ReplyDeleteGreg Kuperberg said: I did not find the homeless people so charming. I learned not to mind them after a little while, which was related to me becoming a more mature person. But after a few years, my patience and maturity wore thin. Our roommate was mugged at gunpoint in front of our apartment.
ReplyDeleteMuggings are rarely perpetrated by homeless. There are certainly undesirable areas close to Berkeley, particularly south side (where Greg lived) which is close to Oakland. Nowadays there are plenty of choices for accomodation that do not suffer from much crime.

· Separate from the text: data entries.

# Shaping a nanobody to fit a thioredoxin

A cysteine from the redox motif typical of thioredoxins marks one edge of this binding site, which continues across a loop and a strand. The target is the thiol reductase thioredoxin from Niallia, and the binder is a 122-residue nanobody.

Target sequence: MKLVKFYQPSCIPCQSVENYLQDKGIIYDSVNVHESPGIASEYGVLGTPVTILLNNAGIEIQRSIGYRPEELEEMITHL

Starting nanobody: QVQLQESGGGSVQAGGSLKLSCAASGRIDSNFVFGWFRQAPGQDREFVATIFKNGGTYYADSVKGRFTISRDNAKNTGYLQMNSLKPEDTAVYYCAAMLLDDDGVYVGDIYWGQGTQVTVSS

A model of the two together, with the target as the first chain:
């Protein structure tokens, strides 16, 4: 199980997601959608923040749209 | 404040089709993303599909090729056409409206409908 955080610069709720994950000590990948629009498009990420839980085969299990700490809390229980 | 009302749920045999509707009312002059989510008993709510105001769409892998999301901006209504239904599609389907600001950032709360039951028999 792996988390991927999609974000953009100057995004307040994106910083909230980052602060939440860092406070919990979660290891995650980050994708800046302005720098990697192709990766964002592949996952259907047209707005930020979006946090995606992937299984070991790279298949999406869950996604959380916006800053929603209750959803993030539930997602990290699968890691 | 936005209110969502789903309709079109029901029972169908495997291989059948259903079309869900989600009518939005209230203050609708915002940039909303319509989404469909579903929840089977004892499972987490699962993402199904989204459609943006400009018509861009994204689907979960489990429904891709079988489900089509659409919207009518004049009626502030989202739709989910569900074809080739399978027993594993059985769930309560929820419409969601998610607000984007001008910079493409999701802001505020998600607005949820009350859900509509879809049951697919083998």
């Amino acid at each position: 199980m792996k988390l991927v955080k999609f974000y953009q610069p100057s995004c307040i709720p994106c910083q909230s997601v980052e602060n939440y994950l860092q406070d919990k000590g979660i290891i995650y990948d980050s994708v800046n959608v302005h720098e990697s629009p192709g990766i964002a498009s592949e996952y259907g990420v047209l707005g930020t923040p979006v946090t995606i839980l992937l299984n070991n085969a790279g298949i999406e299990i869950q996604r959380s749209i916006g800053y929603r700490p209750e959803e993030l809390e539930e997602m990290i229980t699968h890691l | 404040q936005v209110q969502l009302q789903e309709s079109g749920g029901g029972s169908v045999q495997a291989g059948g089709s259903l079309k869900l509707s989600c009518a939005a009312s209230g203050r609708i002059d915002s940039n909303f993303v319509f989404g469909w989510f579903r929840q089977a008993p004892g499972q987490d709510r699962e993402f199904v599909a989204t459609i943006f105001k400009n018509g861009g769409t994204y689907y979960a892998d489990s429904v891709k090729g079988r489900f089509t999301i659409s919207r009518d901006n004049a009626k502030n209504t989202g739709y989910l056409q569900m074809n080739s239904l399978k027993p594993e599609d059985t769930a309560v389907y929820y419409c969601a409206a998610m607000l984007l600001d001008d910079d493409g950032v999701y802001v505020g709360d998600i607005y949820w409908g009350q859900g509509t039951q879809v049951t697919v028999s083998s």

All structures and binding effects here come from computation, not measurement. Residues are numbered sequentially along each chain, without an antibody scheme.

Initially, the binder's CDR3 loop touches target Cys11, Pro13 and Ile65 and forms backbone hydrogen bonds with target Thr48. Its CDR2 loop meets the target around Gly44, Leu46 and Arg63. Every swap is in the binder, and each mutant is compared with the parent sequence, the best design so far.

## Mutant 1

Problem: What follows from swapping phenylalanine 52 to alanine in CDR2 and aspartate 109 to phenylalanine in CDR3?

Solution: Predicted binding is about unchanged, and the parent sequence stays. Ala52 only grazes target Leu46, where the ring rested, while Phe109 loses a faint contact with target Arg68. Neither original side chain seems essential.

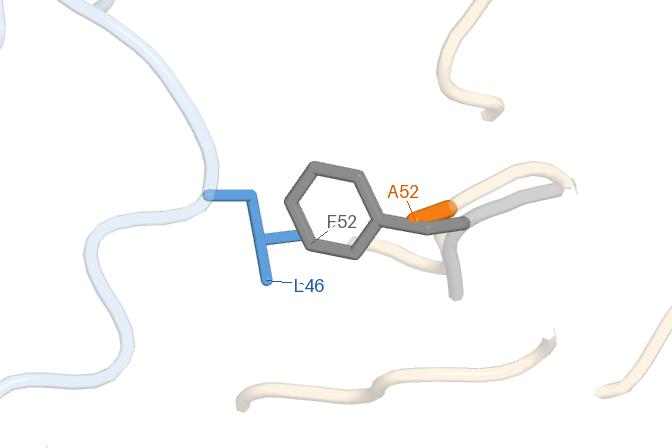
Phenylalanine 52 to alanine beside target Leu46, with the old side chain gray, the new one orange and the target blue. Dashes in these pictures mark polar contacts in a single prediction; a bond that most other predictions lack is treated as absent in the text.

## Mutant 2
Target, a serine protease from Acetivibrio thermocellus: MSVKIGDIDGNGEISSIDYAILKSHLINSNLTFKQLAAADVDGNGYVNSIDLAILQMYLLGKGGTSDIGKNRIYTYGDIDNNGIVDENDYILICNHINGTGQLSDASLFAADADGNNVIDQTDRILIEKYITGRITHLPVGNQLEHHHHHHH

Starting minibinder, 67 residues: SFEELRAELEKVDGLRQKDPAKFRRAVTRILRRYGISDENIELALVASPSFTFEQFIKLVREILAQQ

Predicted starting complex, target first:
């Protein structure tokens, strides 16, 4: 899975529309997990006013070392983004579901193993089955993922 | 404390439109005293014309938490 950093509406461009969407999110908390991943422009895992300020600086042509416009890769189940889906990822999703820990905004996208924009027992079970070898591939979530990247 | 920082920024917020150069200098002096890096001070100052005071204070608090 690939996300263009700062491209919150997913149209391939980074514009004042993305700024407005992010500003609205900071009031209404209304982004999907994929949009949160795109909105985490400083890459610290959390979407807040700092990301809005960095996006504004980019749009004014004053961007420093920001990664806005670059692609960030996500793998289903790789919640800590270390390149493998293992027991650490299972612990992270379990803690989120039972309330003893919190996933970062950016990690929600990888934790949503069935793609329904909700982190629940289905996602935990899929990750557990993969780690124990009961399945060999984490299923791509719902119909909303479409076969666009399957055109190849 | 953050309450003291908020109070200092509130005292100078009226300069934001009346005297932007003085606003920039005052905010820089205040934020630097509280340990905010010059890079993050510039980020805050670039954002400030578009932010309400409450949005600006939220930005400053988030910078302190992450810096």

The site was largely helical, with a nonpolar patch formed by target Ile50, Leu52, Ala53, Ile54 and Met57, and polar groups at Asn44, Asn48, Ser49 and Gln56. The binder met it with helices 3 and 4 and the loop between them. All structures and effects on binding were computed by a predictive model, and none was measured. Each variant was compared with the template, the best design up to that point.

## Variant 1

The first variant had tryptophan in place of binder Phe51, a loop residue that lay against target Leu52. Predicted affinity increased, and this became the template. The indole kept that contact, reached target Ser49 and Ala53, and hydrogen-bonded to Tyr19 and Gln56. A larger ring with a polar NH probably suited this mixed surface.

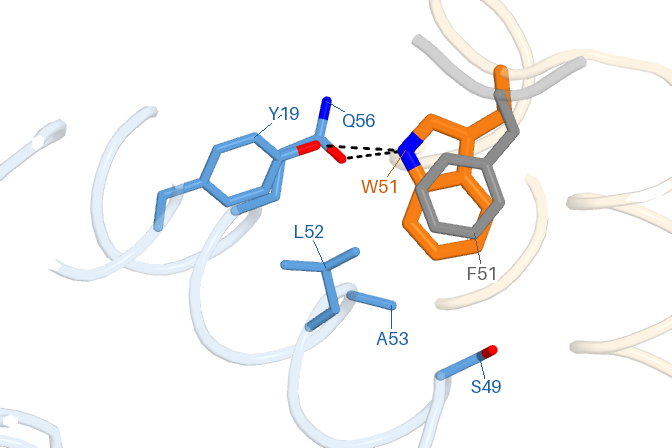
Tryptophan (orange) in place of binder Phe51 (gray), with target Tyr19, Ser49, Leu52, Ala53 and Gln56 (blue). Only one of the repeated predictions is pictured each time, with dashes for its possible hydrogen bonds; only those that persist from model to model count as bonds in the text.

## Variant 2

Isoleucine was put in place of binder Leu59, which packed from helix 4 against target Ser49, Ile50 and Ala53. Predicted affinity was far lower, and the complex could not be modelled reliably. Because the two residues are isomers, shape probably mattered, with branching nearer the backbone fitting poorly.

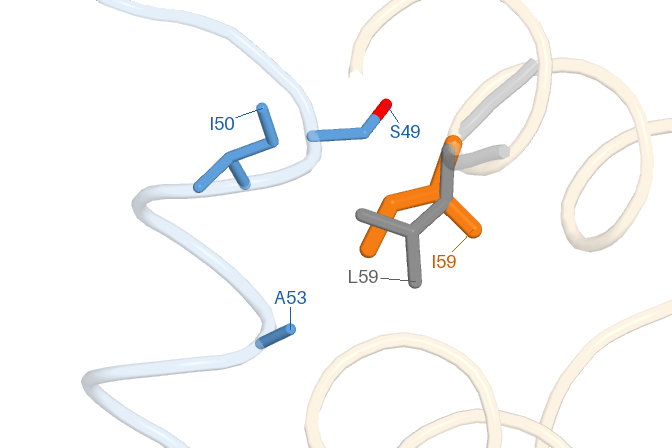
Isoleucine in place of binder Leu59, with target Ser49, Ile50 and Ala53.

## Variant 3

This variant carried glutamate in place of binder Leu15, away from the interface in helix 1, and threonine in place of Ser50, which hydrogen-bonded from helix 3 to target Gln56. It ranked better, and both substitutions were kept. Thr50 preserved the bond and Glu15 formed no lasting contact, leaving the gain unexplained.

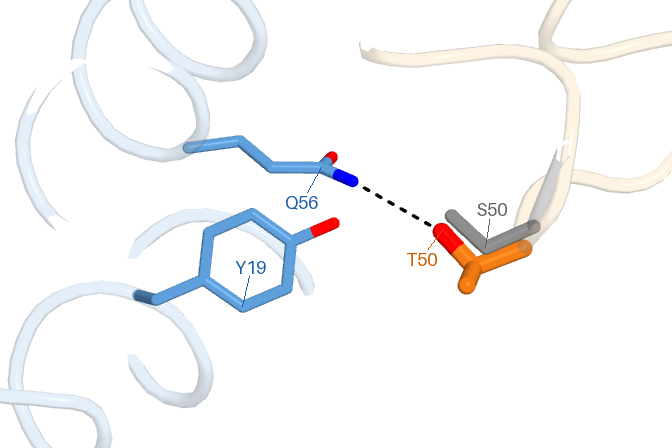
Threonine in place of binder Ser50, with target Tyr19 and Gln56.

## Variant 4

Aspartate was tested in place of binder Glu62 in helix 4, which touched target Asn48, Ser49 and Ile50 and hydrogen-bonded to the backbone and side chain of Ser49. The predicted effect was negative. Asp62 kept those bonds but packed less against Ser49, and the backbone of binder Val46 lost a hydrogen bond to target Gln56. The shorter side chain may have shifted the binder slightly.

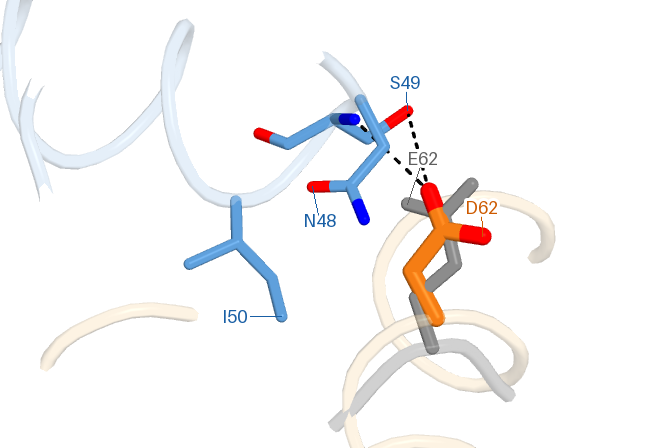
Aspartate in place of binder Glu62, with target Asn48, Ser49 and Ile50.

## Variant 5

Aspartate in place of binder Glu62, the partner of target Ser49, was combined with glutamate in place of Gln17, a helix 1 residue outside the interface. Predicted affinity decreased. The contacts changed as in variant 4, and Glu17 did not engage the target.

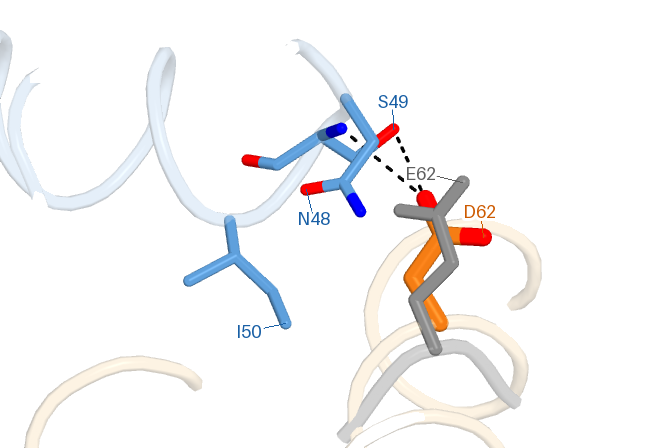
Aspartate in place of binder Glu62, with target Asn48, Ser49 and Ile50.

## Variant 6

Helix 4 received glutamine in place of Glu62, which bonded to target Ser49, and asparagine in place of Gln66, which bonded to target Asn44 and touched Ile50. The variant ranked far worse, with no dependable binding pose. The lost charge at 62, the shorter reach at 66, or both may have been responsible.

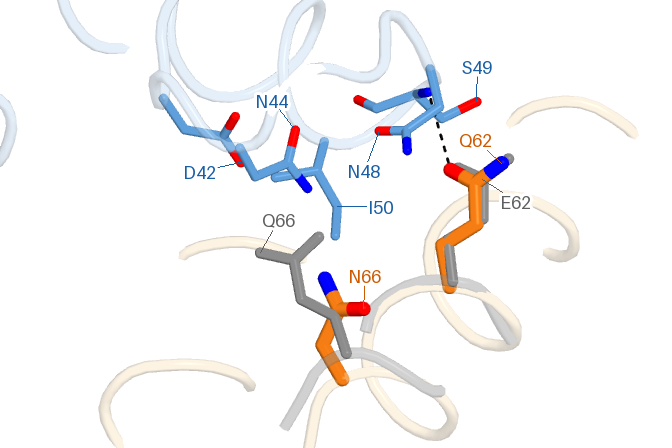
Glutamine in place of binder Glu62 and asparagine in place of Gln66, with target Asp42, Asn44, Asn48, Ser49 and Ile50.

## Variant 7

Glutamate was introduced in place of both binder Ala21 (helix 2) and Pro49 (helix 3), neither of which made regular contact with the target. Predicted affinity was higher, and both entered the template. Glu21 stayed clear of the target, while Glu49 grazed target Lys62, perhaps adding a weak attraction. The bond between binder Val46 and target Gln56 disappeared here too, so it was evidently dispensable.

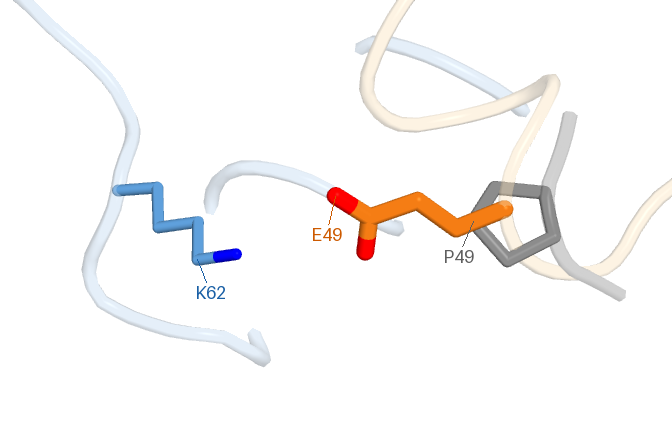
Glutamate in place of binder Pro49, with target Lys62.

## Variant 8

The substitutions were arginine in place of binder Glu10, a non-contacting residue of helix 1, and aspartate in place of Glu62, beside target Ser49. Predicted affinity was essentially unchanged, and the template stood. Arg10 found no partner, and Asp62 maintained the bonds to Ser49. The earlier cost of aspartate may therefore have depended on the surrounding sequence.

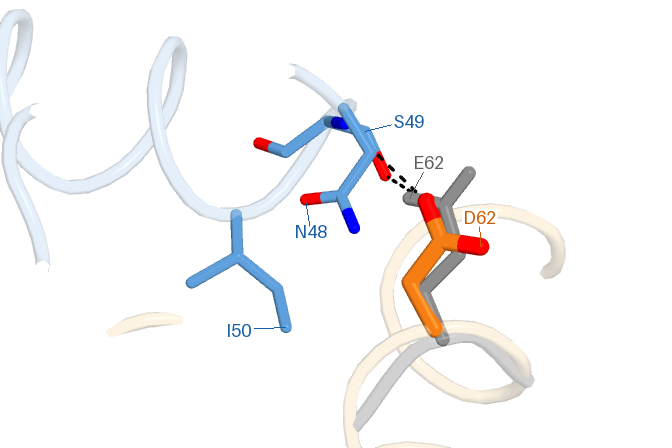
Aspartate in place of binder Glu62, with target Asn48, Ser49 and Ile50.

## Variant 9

Anonymous: There is some truth to what you say, so let me make my point more carefully. Homelessness is not a rigorous concept and you can assume a broader or narrower definition. The narrowest possible definition is someone who cannot find a job or an affordable place to live, or at least doing both in geographical proximity. I can believe that most people like that need help and probably don't usually mug people. On the other hand, I'm not sure how many people in Berkeley are homeless in that narrowest sense.
ReplyDeleteThe broadest definition of homelessness would include people who simply have a very loose notion of employment and residence. For example, someone who probably could look for a job, but hasn't in years; who could then find his own place to live, but instead shares an apartment with 20 other people. People like that have a lot of free time and may be perfectly willing to beg for money, or if they get tired of that, mug people.
Of course, there are also a variety of in-between cases. When I lived in Berkeley, or rather when I lived one block from Telegraph, I saw a range of types who simply spent a lot of time loitering outside. Some of them seemed able-bodied and some of them didn't. I didn't know their personal affairs and I didn't want to know. I can only assume that they included a lot of the muggers, because why would someone who likes to mug people hide indoors?
Anyway, I mostly liked Berkeley. Most of what I didn't like I at least didn't mind. The thing that bothered me the most was personal safety at night. Or maybe it's what bothers me the most now, in hindsight. Certainly 2412 Dana Street, which is still a mile and a half from the Oakland border, would not have been a good place to raise children. I don't think that Oakland can be blamed for all of the problems there.
I can only assume that they included a lot of the muggers, because why would someone who likes to mug people hide indoors?
ReplyDeleteis this a joke? Am I missing the sarcasm this time?
I guess I mean it this way: Why would someone who can afford rent mug people on the street? In any case, mugging is not like robbing banks. It happens with some frequency and the muggers don't particularly have to hide from the rest of society. A lot of the time it's teenage gangs, in fact.
ReplyDeleteIn OB San Diego there are plenty of "beach bum" types. Some are mentally unstable and need help. Some are disabled and could not work unless they had the brains and training of Stephen Hawking. Others just lacked ambition.
ReplyDeleteI usually give money to those who don't ask for it but obviously need it. I never give money if they are smoking. Sometimes, they turn down my offers!
It would be nice to see some more numerical data about what Berkeley was like 20 years ago crimewise, rather than heresay "It's a lovely place" or "I didn't feel safe." Often times, people's perceptions either ways can be based on poorly correlate factors.
ReplyDeleteThere are some statistics here. I could only find statistics broken down by census tract, unfortunately. However, the overall picture is that crime did indeed decrease from 1990 to 2003.
ReplyDeleteOf course, similar crime statistics are down nationwide over the same time period. I wonder how Berkeley compares with other places by that measure.